Prompt:
Within the listing below, the lines to output run from the one containing "## Round 2: N52D and G103P" through the one containing "N52 in CDR2"; copy them exactly and nothing else.

-.-.-

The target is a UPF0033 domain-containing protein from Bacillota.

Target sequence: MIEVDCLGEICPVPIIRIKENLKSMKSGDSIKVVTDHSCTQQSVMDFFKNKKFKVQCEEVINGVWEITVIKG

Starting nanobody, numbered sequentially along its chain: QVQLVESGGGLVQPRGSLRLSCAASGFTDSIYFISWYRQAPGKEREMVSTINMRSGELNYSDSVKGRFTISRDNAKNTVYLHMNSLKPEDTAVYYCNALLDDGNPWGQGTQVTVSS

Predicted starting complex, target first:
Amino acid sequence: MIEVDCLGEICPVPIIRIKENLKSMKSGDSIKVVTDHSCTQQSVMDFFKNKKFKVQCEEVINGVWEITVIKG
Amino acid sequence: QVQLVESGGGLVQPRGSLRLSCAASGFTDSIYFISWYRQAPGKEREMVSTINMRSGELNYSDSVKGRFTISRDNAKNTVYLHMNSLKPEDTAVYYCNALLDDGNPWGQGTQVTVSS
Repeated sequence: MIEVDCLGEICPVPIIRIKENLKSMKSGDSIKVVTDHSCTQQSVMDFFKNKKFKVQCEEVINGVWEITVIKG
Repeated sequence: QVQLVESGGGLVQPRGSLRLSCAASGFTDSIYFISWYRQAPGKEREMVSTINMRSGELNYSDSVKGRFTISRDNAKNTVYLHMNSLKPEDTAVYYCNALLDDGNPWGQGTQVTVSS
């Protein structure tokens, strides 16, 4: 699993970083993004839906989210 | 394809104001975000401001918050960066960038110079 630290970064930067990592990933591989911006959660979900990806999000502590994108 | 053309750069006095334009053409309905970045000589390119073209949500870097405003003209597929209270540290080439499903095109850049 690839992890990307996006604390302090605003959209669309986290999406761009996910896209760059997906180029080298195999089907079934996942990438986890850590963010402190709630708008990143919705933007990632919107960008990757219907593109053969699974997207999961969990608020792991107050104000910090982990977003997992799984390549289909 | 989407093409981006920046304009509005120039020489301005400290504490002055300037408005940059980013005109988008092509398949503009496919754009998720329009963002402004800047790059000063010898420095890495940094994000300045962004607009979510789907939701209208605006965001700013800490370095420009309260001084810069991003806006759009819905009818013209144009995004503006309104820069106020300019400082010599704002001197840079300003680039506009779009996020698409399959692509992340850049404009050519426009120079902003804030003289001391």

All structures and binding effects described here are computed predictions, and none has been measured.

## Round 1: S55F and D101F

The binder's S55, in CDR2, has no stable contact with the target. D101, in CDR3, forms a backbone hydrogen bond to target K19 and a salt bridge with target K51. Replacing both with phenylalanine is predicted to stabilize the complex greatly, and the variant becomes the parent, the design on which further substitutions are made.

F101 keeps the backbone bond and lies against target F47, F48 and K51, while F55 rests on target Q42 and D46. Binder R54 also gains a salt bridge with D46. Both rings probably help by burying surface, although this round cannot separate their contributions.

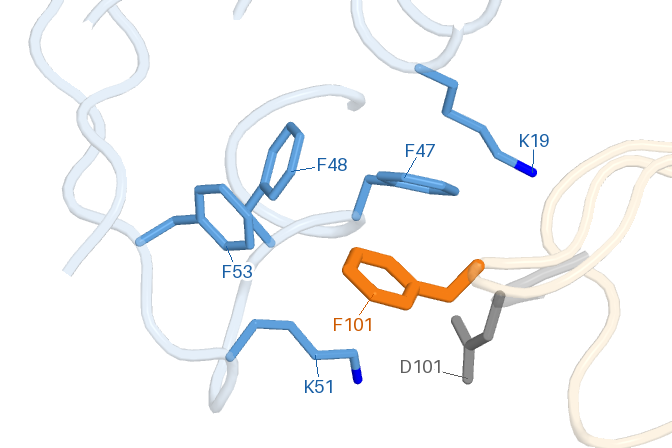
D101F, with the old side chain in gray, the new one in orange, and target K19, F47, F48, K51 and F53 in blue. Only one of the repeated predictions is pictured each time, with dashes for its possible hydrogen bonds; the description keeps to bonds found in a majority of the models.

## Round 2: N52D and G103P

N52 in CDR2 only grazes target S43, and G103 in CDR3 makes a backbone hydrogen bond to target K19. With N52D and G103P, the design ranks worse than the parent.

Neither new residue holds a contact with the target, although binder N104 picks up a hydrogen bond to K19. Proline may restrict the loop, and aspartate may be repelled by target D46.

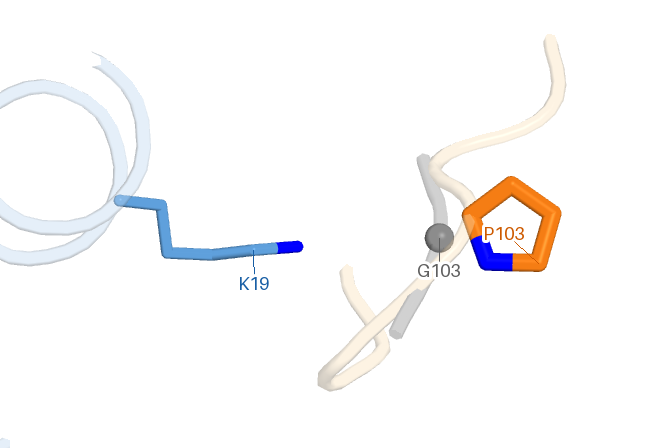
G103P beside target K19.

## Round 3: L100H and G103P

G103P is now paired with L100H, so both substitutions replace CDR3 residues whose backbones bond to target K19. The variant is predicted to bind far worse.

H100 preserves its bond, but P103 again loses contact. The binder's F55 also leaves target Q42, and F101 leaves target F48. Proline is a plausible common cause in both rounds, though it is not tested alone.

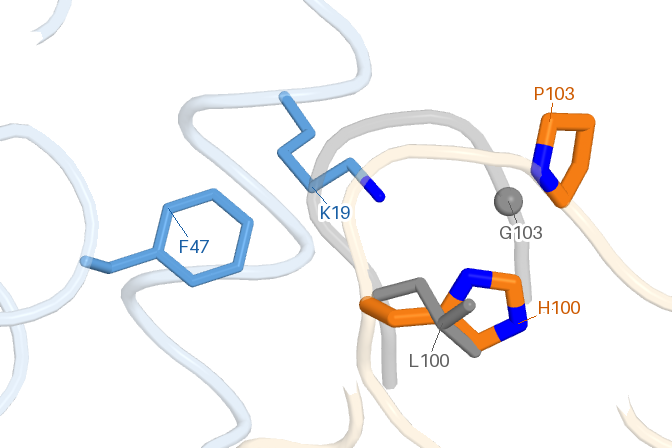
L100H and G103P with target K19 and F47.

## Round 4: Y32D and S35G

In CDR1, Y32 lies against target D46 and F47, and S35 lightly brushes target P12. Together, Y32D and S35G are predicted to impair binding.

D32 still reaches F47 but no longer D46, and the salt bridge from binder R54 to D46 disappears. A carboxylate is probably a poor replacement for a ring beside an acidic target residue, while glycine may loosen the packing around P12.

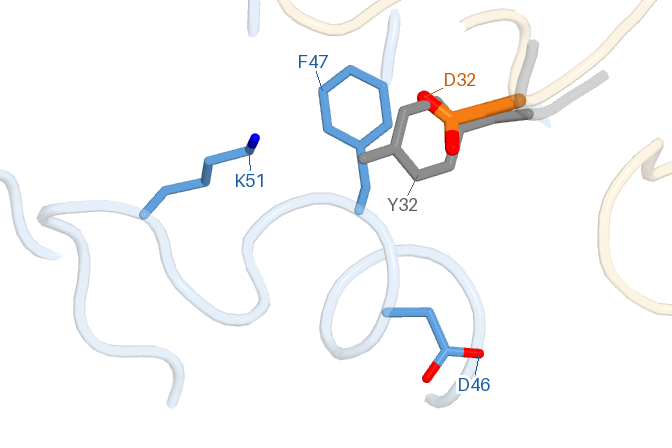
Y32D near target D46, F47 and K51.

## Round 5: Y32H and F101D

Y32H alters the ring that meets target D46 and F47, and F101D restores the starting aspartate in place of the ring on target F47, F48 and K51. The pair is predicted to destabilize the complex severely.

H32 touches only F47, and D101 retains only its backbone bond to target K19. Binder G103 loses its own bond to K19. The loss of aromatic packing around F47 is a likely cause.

-.-.-

Result of the exercise:
## Round 2: N52D and G103P

N52 in CDR2 only grazes target S43, and G103 in CDR3 makes a backbone hydrogen bond to target K19. With N52D and G103P, the design ranks worse than the parent.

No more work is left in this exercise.